林淑秋和苏剪瞳一样的悲伤,整个郎家都笼罩在这愁云之中。苏剪瞳更加不可能将这家里雪上加霜。
她无数次路过和郎暮言、安然一起的街头,无数次想象他们还在的话会是什么样子,每次都是潸然泪下的回来。郎暮言的手机卡里,还有他们俩一起拍的照片,印象中,那是两人唯一一次自己主动照的照片。
照片里她的发丝飞扬起来,郎暮言眼底带着满满的宠溺,轻柔地吻在她的发丝上!
每次看着看着,苏剪瞳都失神,一次次陷入那样的痛苦之中。
甜蜜的回忆,既是她现在唯一的精神寄托,也是她所有痛苦的来源。她的生活里,除了哭就是笑,似乎再也没有别的什么了。刘盈盈、叶青和、叶朗、刘文杰、景杨、南荣熙、曾明,一次次的来又离开,可是她对外界似乎都没有什么感应了,一张口,眼泪却先一步下来。

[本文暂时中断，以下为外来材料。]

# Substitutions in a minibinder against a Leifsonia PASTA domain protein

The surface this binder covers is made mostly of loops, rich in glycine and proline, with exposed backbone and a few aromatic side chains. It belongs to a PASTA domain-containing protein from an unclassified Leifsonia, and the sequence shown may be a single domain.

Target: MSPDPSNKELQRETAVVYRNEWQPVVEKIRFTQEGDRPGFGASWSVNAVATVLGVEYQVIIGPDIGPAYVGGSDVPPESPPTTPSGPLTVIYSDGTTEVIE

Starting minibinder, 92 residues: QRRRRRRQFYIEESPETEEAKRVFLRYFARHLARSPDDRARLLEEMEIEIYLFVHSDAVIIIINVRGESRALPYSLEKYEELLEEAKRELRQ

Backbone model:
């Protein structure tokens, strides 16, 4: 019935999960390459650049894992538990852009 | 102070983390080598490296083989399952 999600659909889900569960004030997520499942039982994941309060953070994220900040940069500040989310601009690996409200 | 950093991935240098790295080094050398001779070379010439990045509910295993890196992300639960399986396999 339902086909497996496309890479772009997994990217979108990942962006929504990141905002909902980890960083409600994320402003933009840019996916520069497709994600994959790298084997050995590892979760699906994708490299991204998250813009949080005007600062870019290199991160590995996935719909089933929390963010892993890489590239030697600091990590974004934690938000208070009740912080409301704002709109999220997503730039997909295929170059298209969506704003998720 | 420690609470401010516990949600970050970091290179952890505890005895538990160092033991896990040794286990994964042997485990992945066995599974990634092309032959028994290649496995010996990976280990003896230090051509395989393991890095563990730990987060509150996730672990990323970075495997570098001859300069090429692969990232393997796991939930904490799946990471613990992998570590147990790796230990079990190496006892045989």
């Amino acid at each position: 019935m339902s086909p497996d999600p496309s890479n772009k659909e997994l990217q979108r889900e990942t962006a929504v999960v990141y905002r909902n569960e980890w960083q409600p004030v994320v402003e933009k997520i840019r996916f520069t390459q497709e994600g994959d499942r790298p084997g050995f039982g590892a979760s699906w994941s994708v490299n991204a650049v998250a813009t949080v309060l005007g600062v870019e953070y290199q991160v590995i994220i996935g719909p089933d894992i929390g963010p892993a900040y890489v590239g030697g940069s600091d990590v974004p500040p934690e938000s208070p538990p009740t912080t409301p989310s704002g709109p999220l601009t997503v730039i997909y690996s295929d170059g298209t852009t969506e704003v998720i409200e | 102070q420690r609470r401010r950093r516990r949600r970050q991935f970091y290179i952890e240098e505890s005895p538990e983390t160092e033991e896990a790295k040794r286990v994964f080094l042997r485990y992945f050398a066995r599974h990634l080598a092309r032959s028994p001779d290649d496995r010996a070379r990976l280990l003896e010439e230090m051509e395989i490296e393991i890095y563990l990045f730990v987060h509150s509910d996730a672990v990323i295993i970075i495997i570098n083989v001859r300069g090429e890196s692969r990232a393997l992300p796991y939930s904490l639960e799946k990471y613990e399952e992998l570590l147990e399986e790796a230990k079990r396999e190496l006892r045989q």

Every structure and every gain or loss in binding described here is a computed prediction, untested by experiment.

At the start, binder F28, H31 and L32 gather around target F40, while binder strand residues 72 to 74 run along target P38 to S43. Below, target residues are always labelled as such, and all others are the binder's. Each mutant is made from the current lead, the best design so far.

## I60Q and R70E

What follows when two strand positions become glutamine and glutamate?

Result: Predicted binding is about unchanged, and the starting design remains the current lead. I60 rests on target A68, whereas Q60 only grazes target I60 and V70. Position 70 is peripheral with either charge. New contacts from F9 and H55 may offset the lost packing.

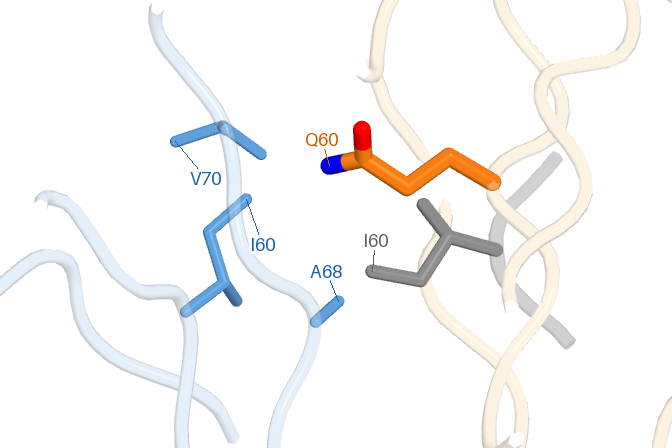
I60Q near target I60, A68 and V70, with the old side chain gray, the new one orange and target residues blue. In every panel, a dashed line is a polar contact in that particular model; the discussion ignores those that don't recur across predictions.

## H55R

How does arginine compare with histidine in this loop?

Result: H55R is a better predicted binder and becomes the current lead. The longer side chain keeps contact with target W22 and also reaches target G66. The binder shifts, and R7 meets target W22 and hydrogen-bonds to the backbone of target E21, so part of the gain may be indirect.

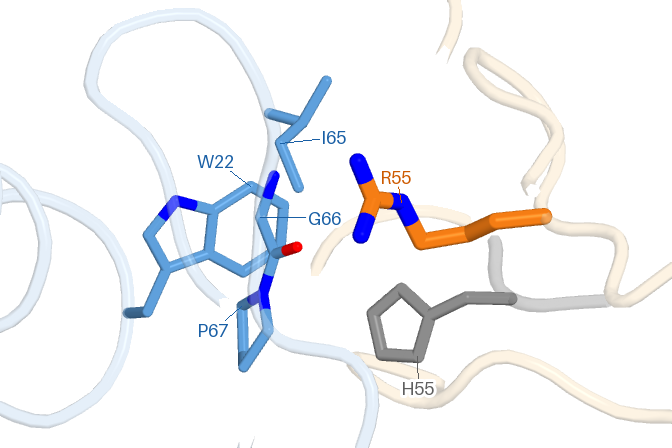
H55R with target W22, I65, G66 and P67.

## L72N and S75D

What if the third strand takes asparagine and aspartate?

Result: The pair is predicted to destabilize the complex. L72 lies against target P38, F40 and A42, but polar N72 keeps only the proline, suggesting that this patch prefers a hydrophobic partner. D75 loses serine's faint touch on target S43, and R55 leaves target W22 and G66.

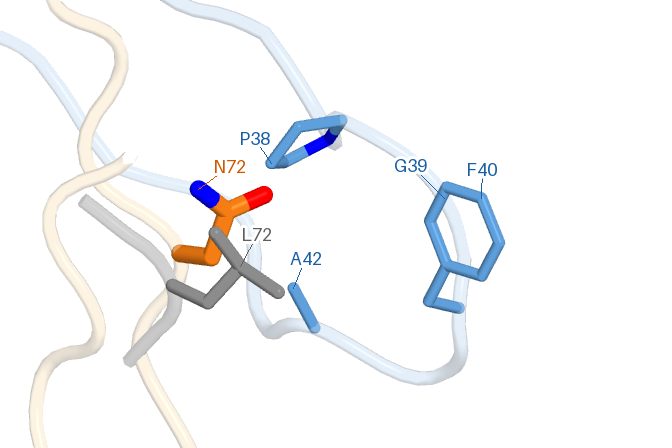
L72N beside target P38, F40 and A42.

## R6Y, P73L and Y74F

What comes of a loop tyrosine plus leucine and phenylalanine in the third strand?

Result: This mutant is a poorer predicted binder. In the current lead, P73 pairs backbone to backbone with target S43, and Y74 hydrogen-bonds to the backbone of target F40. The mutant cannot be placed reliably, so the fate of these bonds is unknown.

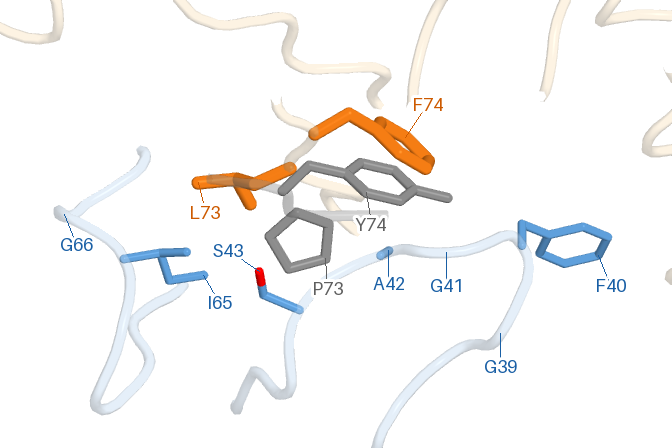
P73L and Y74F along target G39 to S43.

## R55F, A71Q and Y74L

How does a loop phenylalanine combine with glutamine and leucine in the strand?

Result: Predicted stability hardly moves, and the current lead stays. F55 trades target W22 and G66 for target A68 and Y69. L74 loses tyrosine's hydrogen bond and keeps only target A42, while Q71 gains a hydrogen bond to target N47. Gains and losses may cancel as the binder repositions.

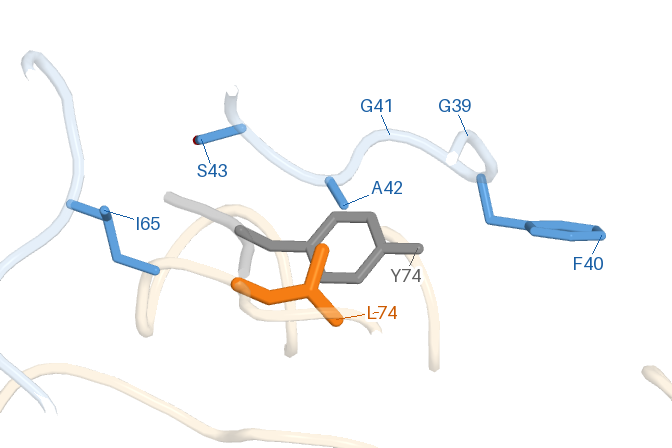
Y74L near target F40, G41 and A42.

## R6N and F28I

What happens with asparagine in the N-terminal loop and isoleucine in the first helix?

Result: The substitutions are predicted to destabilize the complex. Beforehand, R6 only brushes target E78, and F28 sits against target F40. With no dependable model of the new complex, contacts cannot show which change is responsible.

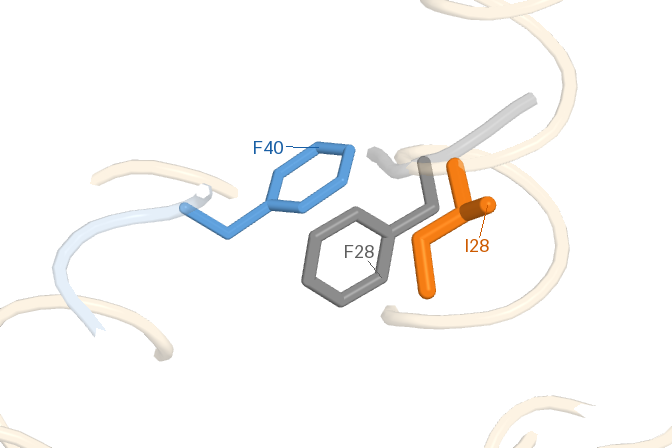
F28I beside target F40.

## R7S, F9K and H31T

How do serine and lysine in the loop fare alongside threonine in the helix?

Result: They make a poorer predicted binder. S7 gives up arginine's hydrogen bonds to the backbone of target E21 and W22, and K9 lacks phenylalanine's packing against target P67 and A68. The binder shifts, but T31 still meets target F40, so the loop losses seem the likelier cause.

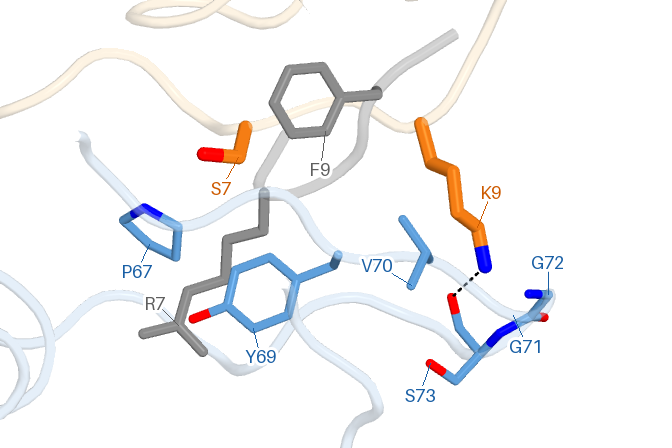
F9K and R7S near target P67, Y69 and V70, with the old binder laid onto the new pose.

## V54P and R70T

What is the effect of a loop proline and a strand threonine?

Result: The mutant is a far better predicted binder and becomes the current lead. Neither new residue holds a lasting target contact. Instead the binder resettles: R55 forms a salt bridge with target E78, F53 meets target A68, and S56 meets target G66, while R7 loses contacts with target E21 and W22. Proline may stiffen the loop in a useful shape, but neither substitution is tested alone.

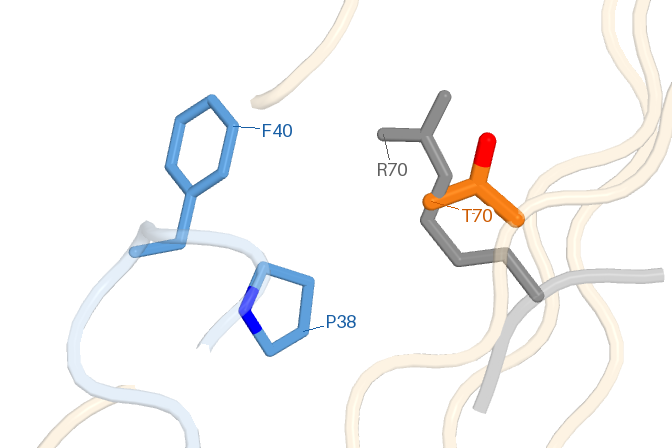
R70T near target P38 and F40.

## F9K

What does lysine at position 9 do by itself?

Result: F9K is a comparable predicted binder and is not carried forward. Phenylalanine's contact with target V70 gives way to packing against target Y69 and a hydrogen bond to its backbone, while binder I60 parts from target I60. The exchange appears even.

所有的消息,都证明了郎暮言和安然已经不在这个世界上了。苏剪瞳抱了最后的希望,最后那几次两人的欢爱,她多么希望肚子里还有另外的宝贝萌芽,她不想郎暮言在这个世界上,真的什么都不剩下。也不想自己和他真正真正的现在突然毫无牵系。她真的不知道还能为这段感情做什么了。
但是几次的检查结果做下来,都表明她肚子里真的什么都没有,什么都没有!唯一的希望都变成了奢望。苏剪瞳好恨好恨自己!好恨好恨!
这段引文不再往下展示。